COMMUNITY CARE: ASKING THE USERS
Gail Wilson (ed)
Chapman and Hall, 1995

To appreciate the wide ranging content of this book it is necessary to interpret the title in its broadest sense. It covers health and social services, embracing both physical and mental health, as well as community care services. Patients, carers, clients, and customers are considered users of these services, both as individuals and as groups, and in some cases one service provides the customers for another.

The book is divided into three parts. The first part, consisting of five chapters, covers a practical approach to user-oriented research. For example, methodological issues are discussed in chapters two and three for both quantitative and qualitative research. Qualitative data can provide valuable information in this field if carried out rigorously and it is good to see that the technique is now being used more and covered in books such as this. The last two chapters in this section are more specific and focus on individual groups of users such as ethnic minorities and elderly people. The second part emphasises the service side and the practical aspects of carrying out user surveys, ie choice of research instrument, methods of data collection and response rates. In the third the emphasis is on the side of the user. This is the longest section, with eight chapters, and ranges from users suffering with medical problems, such as strokes, to those with learning difficulties or mental illness and the psychosocial problems of the homeless. The final chapter provides a useful summary and makes the important point that any survey about what users want or think is of little use unless it is accompanied by user involvement, partnership or empowerment.

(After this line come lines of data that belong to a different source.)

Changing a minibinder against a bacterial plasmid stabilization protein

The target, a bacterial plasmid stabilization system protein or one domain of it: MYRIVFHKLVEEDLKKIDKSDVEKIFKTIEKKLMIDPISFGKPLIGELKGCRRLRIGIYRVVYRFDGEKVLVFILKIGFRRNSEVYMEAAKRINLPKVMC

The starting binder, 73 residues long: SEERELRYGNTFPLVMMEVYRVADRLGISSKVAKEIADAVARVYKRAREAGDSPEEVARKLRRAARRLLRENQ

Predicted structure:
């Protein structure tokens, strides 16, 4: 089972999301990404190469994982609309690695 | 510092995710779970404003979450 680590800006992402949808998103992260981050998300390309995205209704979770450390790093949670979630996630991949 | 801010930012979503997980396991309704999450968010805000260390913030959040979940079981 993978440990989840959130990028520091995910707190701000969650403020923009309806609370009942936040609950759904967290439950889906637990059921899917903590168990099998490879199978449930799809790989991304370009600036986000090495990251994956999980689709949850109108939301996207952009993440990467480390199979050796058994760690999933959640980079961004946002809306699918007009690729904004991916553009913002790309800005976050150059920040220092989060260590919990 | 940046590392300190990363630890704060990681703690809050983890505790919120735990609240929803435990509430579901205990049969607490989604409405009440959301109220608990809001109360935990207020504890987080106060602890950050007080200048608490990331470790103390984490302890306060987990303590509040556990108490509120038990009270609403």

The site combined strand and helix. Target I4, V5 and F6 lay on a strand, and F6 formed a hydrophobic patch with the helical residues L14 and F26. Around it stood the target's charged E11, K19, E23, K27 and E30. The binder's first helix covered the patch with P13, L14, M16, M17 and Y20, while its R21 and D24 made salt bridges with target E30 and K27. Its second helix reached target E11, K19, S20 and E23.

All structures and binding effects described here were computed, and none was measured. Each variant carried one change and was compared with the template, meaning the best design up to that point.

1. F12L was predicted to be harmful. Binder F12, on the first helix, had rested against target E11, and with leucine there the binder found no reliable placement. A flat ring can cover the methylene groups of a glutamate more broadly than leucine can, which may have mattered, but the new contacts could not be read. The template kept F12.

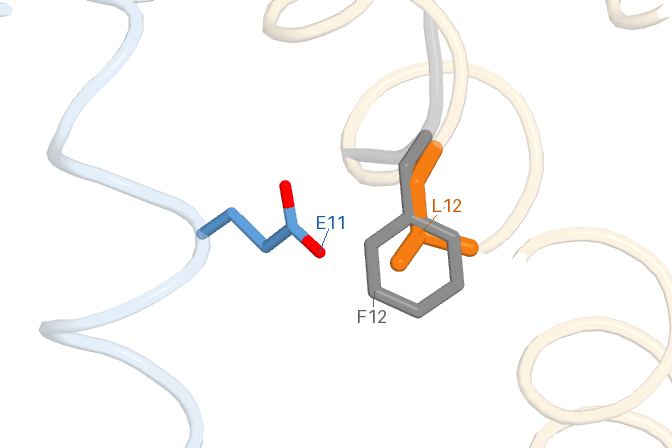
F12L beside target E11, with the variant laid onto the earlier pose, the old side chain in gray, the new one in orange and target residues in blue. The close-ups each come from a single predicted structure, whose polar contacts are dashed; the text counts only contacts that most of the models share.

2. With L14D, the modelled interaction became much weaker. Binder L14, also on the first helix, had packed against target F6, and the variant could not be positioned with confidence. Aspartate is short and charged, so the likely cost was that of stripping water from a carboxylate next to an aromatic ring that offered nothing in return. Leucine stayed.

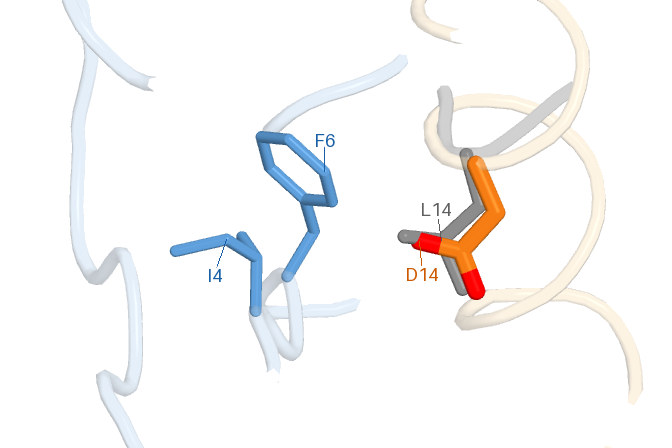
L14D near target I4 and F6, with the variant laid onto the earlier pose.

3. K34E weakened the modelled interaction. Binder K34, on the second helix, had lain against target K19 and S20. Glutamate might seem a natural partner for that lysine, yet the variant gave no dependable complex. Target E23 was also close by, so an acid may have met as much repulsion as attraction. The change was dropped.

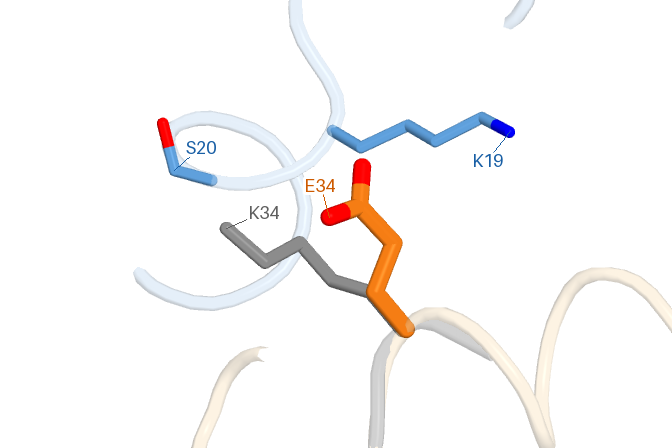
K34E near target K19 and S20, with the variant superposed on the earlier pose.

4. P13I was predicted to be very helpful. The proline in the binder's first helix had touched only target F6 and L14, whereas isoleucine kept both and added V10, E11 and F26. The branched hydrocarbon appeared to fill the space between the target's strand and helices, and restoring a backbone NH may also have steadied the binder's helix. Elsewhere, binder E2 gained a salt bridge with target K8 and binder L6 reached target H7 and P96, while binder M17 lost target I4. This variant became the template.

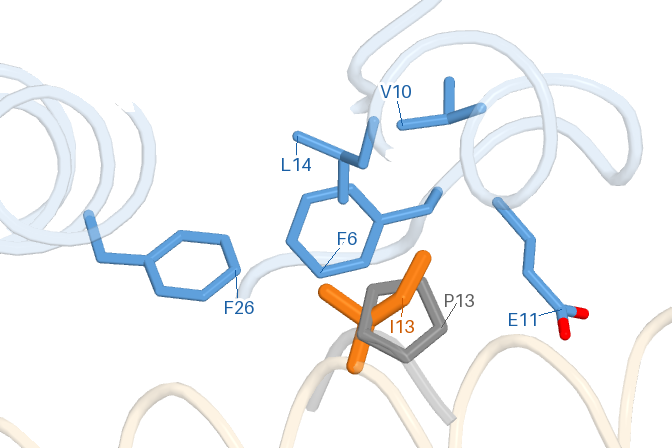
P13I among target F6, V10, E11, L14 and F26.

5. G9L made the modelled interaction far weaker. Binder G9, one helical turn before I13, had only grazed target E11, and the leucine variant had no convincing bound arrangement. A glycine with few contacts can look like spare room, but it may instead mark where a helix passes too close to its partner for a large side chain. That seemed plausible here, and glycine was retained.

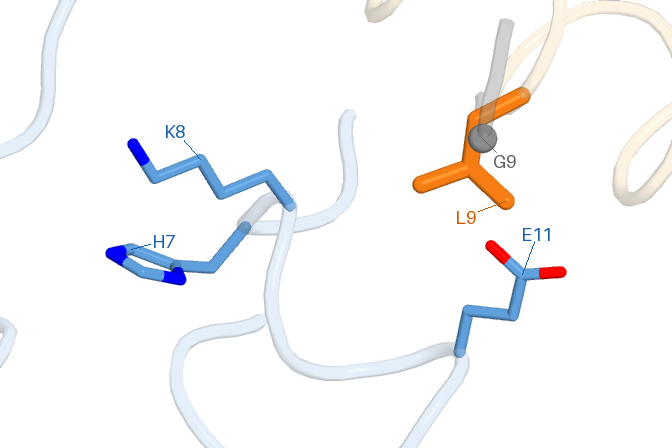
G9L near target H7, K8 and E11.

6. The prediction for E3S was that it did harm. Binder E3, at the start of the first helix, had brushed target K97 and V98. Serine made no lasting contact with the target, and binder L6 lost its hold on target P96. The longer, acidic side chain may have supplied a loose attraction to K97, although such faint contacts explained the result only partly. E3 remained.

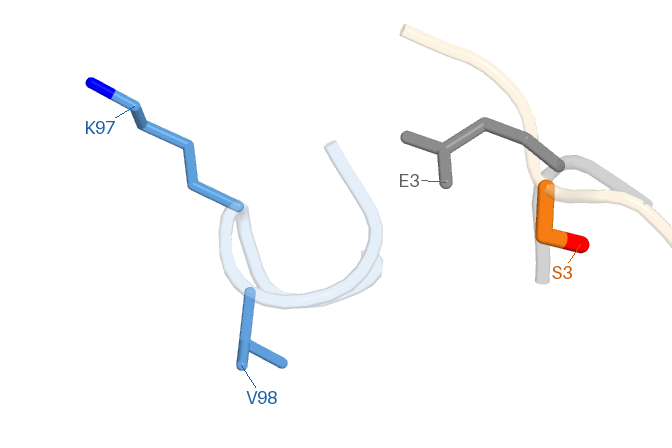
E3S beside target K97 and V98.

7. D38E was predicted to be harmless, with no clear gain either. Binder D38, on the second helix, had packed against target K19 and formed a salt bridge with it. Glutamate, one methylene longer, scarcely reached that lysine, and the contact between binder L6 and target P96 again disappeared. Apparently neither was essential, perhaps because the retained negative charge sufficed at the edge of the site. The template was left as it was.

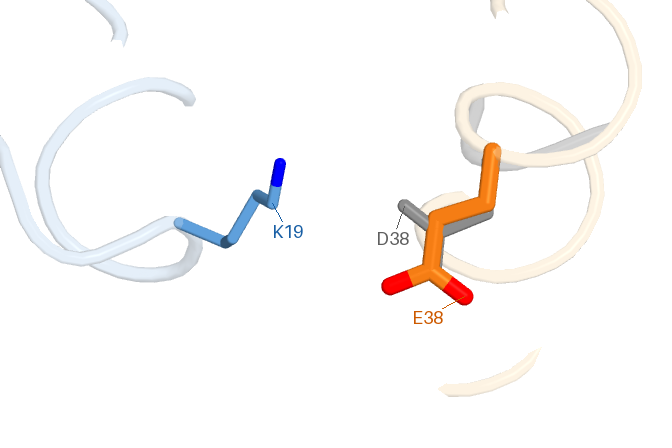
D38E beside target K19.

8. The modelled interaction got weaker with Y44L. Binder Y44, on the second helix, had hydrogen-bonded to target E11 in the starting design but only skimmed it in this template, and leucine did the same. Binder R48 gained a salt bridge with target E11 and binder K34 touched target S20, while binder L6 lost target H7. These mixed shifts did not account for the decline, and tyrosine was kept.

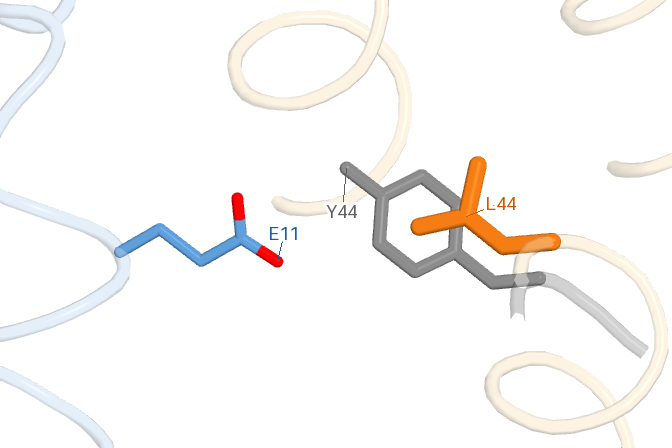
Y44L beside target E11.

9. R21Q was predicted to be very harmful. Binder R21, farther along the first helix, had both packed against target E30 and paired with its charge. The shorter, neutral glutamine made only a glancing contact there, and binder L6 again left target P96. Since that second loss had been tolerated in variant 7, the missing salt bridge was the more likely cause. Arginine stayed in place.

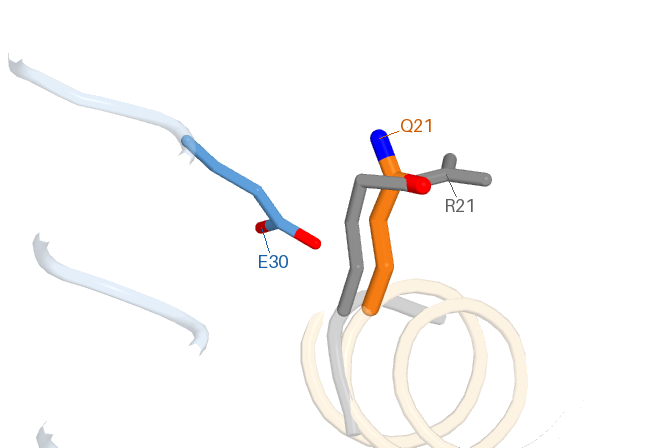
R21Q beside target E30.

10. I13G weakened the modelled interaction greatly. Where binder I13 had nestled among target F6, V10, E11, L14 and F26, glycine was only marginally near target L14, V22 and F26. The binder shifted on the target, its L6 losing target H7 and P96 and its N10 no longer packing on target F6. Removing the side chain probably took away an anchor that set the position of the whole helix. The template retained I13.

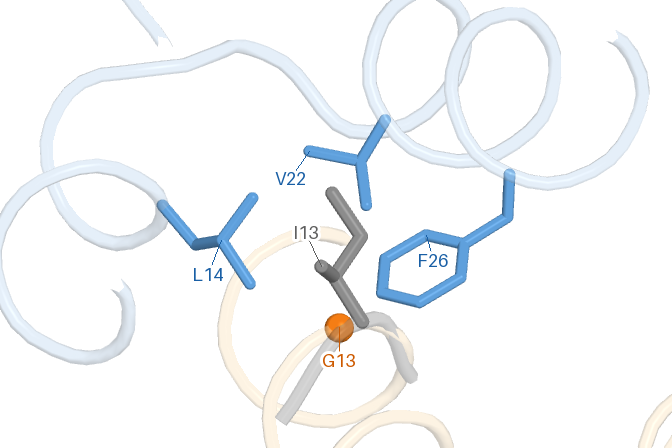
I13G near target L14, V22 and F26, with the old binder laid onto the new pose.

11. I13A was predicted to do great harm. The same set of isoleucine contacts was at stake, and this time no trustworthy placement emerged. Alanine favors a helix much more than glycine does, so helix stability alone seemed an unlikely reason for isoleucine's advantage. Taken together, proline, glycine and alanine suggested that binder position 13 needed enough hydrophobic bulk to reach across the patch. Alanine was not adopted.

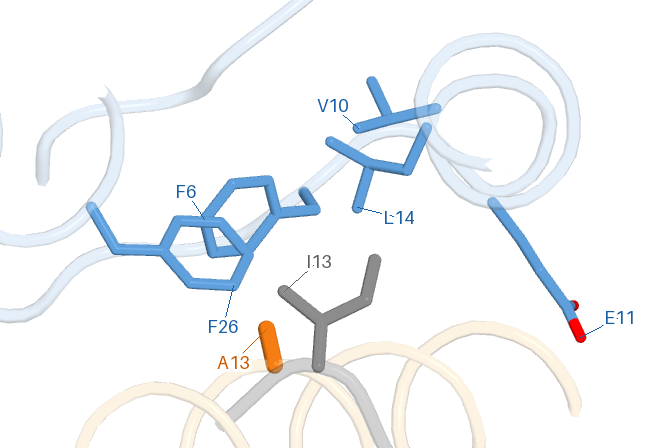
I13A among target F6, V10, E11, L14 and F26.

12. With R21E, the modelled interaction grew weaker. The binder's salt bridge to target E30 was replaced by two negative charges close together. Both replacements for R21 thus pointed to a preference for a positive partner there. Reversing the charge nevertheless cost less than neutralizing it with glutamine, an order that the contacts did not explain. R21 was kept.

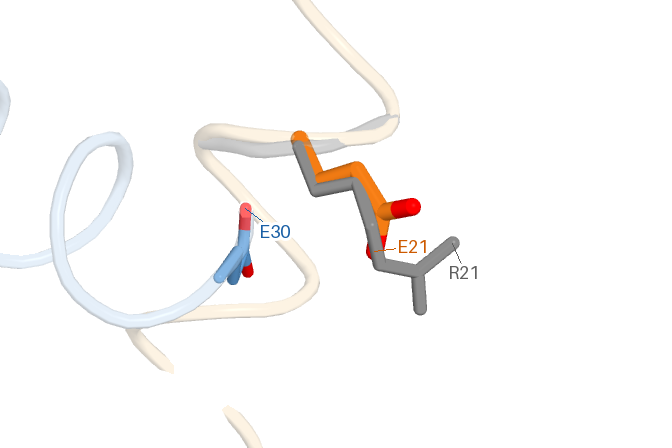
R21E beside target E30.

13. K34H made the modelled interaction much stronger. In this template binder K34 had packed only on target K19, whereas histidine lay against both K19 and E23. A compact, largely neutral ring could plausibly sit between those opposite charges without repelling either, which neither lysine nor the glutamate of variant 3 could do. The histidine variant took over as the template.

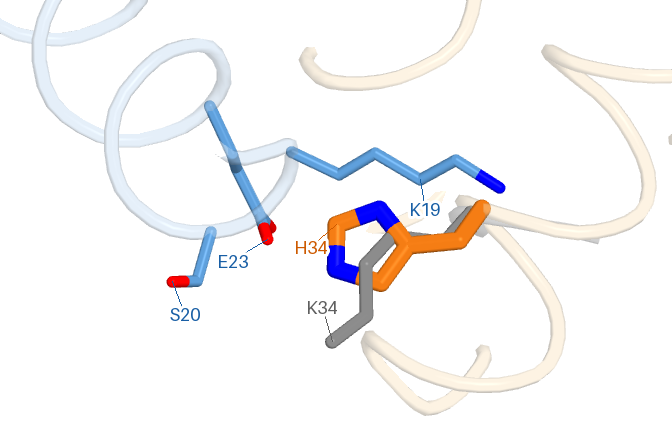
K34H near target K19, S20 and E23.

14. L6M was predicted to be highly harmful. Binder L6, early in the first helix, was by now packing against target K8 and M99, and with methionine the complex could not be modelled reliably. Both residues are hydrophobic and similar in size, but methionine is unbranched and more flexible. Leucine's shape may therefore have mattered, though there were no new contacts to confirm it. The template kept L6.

As each chapter of the book has been written by a different author there is occasional duplication of definitions and information. This book is not a comprehensive text of research methodology in the field of community care. For such information readers will need to look elsewhere. But the illustration of the text with data and experiences from individual authors’ research studies provides a wealth of wide-ranging material. Overall, this is useful reading on ways to allow community care users to express their needs so that these may then be addressed by the services.